From the material below, copy out each line with the word "variant" in it.

___

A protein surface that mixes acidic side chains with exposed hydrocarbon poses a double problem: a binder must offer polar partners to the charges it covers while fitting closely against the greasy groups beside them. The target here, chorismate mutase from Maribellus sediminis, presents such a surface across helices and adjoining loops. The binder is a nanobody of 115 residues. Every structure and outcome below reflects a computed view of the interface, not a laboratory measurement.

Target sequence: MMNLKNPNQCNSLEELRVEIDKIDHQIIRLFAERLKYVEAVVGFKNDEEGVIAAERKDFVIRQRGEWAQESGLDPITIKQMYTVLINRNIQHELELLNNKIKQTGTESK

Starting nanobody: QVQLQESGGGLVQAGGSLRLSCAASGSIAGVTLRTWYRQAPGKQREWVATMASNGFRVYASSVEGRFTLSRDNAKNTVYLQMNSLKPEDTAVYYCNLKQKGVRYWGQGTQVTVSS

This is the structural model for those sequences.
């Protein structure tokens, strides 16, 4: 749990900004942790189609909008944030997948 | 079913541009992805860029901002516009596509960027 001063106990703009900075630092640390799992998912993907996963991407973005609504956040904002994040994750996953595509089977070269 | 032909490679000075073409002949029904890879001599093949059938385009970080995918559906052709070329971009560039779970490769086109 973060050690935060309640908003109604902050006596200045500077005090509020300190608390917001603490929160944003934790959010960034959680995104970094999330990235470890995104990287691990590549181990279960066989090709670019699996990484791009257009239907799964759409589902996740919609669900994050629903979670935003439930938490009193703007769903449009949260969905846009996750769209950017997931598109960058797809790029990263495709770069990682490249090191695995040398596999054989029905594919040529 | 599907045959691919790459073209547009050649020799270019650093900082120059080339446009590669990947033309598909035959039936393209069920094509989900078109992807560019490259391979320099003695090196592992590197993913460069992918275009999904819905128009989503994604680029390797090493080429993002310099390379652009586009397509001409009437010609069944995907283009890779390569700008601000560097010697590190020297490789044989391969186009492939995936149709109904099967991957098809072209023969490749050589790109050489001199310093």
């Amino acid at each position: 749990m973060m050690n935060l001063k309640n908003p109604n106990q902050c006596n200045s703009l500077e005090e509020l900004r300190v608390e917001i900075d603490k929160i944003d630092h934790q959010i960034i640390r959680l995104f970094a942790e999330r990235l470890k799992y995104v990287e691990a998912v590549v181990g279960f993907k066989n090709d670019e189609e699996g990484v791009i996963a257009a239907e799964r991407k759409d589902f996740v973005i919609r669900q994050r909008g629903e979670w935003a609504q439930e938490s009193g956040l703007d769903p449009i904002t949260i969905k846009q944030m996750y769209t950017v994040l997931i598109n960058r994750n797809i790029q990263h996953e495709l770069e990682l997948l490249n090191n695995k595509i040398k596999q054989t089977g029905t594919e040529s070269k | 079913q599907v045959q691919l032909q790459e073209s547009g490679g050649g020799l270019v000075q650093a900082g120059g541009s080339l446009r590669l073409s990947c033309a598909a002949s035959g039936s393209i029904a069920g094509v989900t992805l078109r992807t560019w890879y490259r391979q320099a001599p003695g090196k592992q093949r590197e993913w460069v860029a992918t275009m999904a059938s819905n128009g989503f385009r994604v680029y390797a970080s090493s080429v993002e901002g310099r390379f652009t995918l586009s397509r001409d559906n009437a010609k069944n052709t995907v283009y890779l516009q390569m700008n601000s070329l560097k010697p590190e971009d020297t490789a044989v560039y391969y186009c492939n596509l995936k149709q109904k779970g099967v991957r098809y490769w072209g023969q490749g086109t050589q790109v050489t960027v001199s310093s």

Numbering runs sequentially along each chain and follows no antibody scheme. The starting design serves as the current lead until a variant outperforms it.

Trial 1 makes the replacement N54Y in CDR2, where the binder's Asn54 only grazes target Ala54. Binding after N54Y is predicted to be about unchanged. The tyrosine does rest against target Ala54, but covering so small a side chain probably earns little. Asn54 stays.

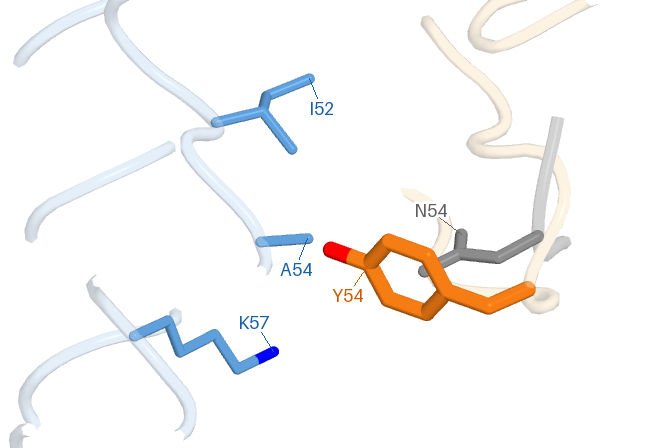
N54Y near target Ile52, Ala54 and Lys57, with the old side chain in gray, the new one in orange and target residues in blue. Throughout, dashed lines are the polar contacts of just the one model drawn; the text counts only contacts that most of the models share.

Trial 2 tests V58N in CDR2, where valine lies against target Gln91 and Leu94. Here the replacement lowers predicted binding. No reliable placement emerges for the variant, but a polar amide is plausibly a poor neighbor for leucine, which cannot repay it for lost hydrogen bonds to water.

___

*Solved problem*.
Numbering runs sequentially along each chain and follows no antibody scheme. The starting design serves as the current lead until a variant outperforms it.
Trial 2 tests V58N in CDR2, where valine lies against target Gln91 and Leu94. Here the replacement lowers predicted binding. No reliable placement emerges for the variant, but a polar amide is plausibly a poor neighbor for leucine, which cannot repay it for lost hydrogen bonds to water.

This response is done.